Il femminicidio è il capitolo terribile di un dramma planetario che ha visto in Italia, negli ultimi tre anni, 3 milioni e 150 mila donne subire violenze sessuali sul posto di lavoro. Negli ultimi due anni, in media, 88 donne al giorno patiscono abusi e violenze, una ogni 15 minuti. «Nell’85% dei casi, il carnefice non ha bisogno di bussare alla porta per un motivo molto semplice: ha le chiavi di casa. Ci sono le sue impronte sullo zerbino, l’ombra delle sue labbra sul bicchiere di cucina». L’ha “gridato” durante l’ultimo Festival di Sanremo, nel suo struggente “Monologo”, la giornalista Rula Jebreal, la cui madre si è suicidata, dandosi fuoco perché non sopportava più il proprio corpo, stuprato per anni dal patrigno, costretta dalla famiglia al silenzio per evitare il disonore. Rula Jebreal è cresciuta in un orfanotrofio con centinaia di bambine che la sera si raccontavano le storie delle loro madri: torturate, uccise, violentate.

La sua coraggiosa testimonianza ha avuto anche il merito di ricordare la dolorosa realtà, spesso trascurata, dei figli delle vittime. Quando non sono ammazzati fisicamente, il che purtroppo accade di frequente, sono per sempre feriti nell’anima e nella psiche, devastati nella loro vita personale, dalla tragedia che li ha coinvolti.

Il femminicidio non può più essere considerato “un affare di famiglia”, è “un affare che riguarda tutti”, trasversale alle classi sociali, alle età, alle generazioni, ai luoghi dove si manifesta. Lo alimenta ogni giorno quella cultura maschilista che continua a permeare la nostra società e considera la donna proprietà privata dell’uomo, “una cosa” da usare e abusare per rispondere ai propri desideri, scaricare le proprie impotenze e frustrazioni.

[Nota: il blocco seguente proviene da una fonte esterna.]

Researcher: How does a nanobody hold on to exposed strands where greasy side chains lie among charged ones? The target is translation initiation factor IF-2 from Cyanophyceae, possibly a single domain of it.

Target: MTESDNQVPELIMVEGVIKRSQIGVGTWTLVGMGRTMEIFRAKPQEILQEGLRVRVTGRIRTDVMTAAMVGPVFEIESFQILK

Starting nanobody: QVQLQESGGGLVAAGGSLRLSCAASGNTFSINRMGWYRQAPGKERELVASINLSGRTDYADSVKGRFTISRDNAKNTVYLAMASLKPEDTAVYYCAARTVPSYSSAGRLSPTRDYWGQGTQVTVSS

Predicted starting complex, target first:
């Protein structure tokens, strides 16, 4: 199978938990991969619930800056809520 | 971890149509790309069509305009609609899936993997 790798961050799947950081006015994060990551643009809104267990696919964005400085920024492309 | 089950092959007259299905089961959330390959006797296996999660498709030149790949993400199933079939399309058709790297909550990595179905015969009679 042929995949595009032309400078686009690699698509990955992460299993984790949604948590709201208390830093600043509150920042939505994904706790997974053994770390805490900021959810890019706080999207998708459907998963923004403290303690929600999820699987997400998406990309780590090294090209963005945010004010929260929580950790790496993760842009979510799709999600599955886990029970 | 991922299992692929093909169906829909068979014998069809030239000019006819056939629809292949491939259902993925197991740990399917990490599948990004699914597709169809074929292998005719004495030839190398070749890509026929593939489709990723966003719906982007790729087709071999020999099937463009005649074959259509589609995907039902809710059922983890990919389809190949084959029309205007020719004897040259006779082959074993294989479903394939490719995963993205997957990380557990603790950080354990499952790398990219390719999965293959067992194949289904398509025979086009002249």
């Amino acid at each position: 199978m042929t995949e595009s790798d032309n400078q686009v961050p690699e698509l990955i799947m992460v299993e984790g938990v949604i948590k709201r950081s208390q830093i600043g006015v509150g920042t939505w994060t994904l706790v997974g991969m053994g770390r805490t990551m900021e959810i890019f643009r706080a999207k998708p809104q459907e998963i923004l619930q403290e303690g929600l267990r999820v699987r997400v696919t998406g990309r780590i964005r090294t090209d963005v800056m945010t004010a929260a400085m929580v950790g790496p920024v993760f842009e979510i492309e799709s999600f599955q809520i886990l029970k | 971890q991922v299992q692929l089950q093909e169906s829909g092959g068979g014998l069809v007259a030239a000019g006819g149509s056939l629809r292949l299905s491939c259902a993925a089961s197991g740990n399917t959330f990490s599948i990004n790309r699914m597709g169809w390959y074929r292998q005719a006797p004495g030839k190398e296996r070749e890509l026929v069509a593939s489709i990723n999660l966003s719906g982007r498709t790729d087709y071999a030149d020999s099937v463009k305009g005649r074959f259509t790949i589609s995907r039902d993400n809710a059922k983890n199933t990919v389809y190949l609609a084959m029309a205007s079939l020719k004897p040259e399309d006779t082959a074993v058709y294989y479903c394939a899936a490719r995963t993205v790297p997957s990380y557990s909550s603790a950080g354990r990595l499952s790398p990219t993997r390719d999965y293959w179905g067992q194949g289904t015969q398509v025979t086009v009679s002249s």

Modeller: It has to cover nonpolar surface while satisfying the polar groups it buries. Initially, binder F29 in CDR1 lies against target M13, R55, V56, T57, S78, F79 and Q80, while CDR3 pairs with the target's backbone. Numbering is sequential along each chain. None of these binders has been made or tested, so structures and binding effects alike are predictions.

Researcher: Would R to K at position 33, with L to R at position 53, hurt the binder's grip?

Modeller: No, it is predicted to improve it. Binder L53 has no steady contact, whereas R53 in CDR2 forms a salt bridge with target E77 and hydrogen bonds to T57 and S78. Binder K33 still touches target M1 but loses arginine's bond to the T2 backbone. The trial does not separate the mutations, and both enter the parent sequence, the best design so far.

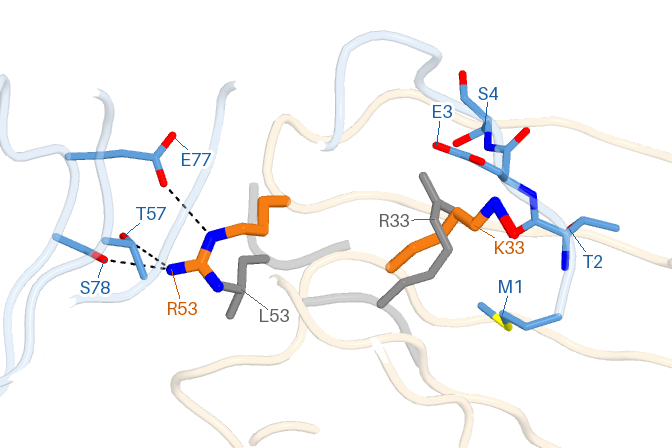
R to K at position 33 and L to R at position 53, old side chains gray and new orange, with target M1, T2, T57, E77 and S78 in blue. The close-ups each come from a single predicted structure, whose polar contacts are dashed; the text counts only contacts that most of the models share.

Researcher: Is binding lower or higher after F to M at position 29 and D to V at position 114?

Quando la donna minaccia l’abbandono o rivendica la sua autonomia, non accetta un dominio assoluto su di lei, «l’uomo distrugge l’oggetto che sfugge alle sue mani, come fa un bambino con un giocattolo rotto», ha detto Eugenio Borgna, il grande, illuminato, “psichiatra dell’interiorità”, che ha aggiunto: «In una società, attanagliata dall’incertezza della propria identità, che ha perso la capacità di cogliere la ricchezza della differenza, l’uomo non tollera i confini sempre più ampi di espressione conquistati dalla donna, si sente minacciato in quella che è la sua supremazia. Il diluvio di immagini che ritraggono la donna come oggetto, finisce con disumanizzare l’altro e la disumanizzazione del prossimo diffonde una scia di impulsi che arrivano anche alla tentazione omicida».

Il clima di violenza, esaltato da un linguaggio sempre più aggressivo e irrispettoso delle persone, che impregna la nostra quotidianità, l’indifferenza, diventata una pandemia, che chiude porte e finestre sui drammi della porta accanto, l’esaltazione totalizzante dell’io che brucia ogni possibilità di relazione umana, sono complici di questa cultura maschilista che si identifica con il potere del più forte. Smentito da quel femminicidio che rivela tutta la fragilità di chi, quando non può più esercitarlo quel potere, piuttosto uccide la vittima. «In ogni violenza noi facciamo rinascere Caino. Noi tutti. La nostra coscienza si è addormentata, abbiamo reso più sottili le nostre ragioni per giustificarci. Come se fosse una cosa normale, continuiamo a seminare distruzione, violenze e morte». Sono parole di papa Francesco.